I’ve felt this way before. After Columbine. After 9/11. After the DC sniper. After Newtown…
What is new to me is how personal this attack feels. Even though the scale is smaller (at least from a fatality standpoint), this event has rocked me in ways that the others haven’t.
Maybe it’s because my company’s headquarters is smack-dab between the two explosions.
Or because I have more than a hundred colleagues (dozens of whom I consider friends) working in that building.
Or because I’ve mindlessly walked past the two bomb sites countless times in the last few years on my way to pick up lunch.
Or because my friends were posting photos of the finish line from the office window that morning, celebrating how lucky they were to have such prime seats.
Or because it’s all too real to imagine my co-workers cowering under their desks, waiting for the third blast.
Or because I’d tried to fly in that morning but the hotel costs were prohibitively high – so I pushed my arrival back a day.
Or maybe it’s because all the news coverage shows my hotel and my office building… landmarks that previously made me think “home away from home,” when I saw them pulling into view.
I really don’t know.
Regardless of why this events hits me square in the gut, there are a few things I am certain of:
Those runners won’t stop running because a coward tried to steal their glory.

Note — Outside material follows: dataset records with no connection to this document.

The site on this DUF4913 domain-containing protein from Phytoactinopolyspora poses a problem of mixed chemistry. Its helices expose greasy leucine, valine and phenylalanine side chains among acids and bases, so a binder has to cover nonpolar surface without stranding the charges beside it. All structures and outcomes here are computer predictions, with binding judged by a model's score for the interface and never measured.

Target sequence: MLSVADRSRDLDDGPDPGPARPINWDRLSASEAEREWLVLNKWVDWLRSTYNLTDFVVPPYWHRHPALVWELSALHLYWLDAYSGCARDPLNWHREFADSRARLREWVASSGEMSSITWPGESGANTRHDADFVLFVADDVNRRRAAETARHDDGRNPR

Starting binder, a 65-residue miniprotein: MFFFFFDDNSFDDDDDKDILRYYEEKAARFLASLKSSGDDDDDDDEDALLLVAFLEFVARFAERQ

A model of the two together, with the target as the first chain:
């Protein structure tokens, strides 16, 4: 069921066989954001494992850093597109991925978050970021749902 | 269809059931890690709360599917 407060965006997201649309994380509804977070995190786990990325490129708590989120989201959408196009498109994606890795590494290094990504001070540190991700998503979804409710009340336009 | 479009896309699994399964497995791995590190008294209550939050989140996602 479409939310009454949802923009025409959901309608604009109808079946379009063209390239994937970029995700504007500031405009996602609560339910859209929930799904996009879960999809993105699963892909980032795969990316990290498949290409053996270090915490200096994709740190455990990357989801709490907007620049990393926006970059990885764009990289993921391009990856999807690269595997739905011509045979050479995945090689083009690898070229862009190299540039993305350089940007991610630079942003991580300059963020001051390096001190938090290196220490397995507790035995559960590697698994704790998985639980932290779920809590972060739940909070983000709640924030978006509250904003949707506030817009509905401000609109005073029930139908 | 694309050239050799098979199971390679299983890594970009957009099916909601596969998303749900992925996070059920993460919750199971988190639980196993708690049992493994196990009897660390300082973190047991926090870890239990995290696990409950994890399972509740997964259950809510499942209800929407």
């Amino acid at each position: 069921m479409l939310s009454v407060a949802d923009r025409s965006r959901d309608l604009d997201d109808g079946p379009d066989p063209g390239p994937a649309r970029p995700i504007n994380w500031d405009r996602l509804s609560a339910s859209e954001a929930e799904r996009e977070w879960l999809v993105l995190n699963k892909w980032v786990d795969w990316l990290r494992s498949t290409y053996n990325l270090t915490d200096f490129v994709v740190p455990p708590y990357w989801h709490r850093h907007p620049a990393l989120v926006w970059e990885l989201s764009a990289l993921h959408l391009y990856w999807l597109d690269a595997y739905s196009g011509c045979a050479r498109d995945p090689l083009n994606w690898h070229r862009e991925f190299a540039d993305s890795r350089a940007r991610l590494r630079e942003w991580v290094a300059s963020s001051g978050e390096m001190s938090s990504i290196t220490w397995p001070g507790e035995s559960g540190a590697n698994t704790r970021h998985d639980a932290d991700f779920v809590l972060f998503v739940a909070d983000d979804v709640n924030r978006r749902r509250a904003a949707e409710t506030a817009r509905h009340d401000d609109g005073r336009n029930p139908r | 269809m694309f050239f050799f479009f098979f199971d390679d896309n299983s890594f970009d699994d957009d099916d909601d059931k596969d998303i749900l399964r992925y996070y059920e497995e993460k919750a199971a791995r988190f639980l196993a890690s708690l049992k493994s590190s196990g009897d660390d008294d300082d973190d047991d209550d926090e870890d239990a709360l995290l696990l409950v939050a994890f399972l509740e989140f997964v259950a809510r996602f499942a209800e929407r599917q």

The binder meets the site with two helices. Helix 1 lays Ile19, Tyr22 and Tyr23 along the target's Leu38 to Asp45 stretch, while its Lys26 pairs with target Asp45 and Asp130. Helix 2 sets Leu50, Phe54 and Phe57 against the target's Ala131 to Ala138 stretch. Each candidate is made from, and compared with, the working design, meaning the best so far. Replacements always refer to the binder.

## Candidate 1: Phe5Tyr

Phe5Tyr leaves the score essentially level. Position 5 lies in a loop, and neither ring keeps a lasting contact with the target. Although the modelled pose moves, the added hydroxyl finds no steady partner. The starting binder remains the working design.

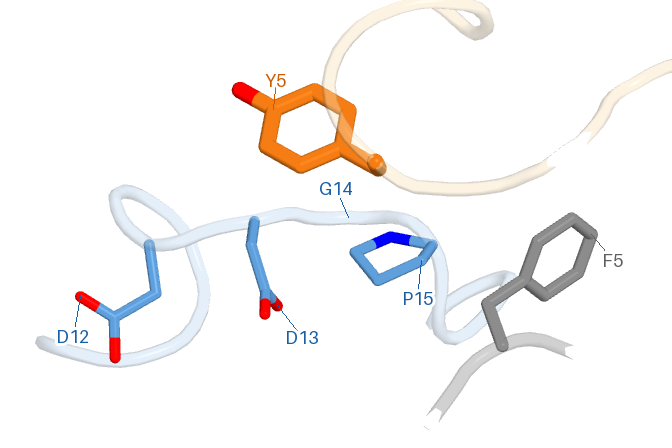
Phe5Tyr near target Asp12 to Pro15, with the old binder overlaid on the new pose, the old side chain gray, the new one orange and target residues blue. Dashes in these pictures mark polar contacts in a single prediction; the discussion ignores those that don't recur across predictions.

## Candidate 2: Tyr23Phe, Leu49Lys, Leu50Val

We should stop using the term “mastermind” when referring to a terrorist. Masterminds are people who find elegant solutions to difficult problems. Killing innocent people? Pretty much the opposite.
The bravery of the first responders – the people who turned to run into the smoke instead of away from it – only serves to underscore the cowardice of the person (or persons) who set those bombs.
The goodness of humanity far outweighs the few random assholes behind events like this.
Just watch the news or check out your social media channels and you’ll see that last point affirmed over and over again:
The Bostonians who coordinated a directory of private homes where homeless runners could stay.
The outpouring of blood donations at Mass General and the Red Cross.
The stranger who gave his race medal to a first-time marathoner who was unable to finish because of the blast.
The spectators who rose to the occasion and found themselves pushing wheelchairs and tearing away fencing to get to victims.
The locals who – walking home from their evacuated office buildings – took runners home with them and gave them warm clothes and helped them reconnect with their families.
Life is good. People are good.
Those beliefs are fundamental differences that separate us from the people behind attacks like this.
Cling to it. Celebrate it. Embody it.